▶ Records for the task:
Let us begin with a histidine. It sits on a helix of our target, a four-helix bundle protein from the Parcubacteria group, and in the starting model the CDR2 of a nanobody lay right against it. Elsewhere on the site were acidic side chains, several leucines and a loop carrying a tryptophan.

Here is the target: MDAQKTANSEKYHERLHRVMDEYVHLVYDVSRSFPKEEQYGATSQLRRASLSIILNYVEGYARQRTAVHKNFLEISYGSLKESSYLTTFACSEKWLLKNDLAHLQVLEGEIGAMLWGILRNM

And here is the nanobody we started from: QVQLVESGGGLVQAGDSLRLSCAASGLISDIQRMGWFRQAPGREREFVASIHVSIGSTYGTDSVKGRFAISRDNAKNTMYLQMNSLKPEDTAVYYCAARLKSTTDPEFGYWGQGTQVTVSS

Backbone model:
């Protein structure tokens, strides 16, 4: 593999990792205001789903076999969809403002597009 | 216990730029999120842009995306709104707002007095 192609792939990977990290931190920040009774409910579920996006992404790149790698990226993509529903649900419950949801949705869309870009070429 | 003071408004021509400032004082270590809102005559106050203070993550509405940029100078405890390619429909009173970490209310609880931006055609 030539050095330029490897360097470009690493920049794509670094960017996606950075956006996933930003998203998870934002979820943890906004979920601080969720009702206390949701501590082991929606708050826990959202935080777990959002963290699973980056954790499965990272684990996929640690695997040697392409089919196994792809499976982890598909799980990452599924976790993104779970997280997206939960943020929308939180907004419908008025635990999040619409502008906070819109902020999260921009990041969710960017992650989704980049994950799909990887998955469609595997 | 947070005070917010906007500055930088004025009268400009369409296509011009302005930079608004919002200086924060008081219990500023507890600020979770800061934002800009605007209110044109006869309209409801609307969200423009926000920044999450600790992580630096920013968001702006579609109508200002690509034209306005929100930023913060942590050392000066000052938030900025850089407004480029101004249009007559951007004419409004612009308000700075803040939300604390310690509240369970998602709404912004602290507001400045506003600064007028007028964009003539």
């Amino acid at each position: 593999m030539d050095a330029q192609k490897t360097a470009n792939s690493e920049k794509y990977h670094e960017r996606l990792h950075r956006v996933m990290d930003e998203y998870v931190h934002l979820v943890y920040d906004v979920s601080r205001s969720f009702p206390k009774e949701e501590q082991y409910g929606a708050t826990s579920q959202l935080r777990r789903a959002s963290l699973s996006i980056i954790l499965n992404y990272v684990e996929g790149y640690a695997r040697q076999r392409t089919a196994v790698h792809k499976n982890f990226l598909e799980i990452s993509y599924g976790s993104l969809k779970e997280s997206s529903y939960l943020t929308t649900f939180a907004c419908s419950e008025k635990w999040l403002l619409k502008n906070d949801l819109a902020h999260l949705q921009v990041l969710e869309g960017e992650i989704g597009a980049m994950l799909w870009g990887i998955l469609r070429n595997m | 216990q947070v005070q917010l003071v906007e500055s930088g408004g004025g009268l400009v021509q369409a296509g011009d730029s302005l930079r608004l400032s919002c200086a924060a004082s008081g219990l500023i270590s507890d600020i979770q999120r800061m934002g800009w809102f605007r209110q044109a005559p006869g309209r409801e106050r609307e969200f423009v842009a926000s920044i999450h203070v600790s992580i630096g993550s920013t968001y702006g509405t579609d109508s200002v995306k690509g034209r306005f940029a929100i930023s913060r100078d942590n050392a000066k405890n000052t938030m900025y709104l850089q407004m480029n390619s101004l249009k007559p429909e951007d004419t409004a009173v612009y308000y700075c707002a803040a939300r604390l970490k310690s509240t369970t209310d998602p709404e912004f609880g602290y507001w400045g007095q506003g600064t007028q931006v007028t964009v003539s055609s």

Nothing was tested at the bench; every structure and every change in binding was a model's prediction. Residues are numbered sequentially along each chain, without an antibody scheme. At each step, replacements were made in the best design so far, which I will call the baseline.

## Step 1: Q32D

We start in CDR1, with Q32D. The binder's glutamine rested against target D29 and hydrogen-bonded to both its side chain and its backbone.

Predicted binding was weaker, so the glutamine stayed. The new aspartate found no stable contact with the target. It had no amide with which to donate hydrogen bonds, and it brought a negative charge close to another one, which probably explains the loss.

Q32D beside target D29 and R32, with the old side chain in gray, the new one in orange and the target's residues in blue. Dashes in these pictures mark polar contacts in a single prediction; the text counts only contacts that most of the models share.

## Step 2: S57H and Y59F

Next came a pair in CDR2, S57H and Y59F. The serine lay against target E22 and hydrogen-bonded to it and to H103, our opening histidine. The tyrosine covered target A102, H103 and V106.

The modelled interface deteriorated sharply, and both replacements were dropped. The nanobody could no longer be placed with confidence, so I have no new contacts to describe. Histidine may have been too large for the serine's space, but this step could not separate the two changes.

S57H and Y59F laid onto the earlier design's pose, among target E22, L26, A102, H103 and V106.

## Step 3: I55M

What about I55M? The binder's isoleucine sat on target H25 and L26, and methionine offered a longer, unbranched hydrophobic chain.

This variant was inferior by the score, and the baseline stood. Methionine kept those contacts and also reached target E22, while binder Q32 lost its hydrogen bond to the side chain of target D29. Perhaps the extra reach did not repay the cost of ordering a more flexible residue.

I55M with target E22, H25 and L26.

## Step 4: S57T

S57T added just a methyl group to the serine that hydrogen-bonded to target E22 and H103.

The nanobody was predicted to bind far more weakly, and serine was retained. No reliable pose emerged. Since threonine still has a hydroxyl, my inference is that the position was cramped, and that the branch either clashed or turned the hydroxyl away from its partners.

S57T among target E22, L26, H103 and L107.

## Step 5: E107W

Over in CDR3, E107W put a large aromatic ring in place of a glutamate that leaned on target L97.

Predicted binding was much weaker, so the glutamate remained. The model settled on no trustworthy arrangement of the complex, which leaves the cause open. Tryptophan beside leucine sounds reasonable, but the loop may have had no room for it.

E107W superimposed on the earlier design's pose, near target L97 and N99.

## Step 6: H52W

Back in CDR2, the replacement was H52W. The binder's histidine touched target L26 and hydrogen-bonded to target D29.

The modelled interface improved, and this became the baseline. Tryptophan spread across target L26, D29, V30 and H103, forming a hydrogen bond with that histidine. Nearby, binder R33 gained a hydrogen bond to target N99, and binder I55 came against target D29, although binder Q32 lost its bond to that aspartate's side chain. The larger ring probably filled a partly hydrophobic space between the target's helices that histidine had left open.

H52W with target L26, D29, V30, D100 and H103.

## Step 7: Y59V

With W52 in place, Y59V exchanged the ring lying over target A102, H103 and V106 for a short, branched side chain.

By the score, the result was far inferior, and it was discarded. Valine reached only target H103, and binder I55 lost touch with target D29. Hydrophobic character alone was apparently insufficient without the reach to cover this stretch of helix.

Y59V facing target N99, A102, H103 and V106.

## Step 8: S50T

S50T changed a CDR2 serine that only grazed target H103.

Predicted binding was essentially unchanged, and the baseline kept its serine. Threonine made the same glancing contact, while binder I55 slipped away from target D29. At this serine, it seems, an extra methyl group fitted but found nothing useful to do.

▶ Required work:
Only one span of lines is wanted: the line with "By the score, the" and every line after it to the end of the entries, output exactly.

▶ Solution to this exercise:
By the score, the result was far inferior, and it was discarded. Valine reached only target H103, and binder I55 lost touch with target D29. Hydrophobic character alone was apparently insufficient without the reach to cover this stretch of helix.

Y59V facing target N99, A102, H103 and V106.

## Step 8: S50T

S50T changed a CDR2 serine that only grazed target H103.

Predicted binding was essentially unchanged, and the baseline kept its serine. Threonine made the same glancing contact, while binder I55 slipped away from target D29. At this serine, it seems, an extra methyl group fitted but found nothing useful to do.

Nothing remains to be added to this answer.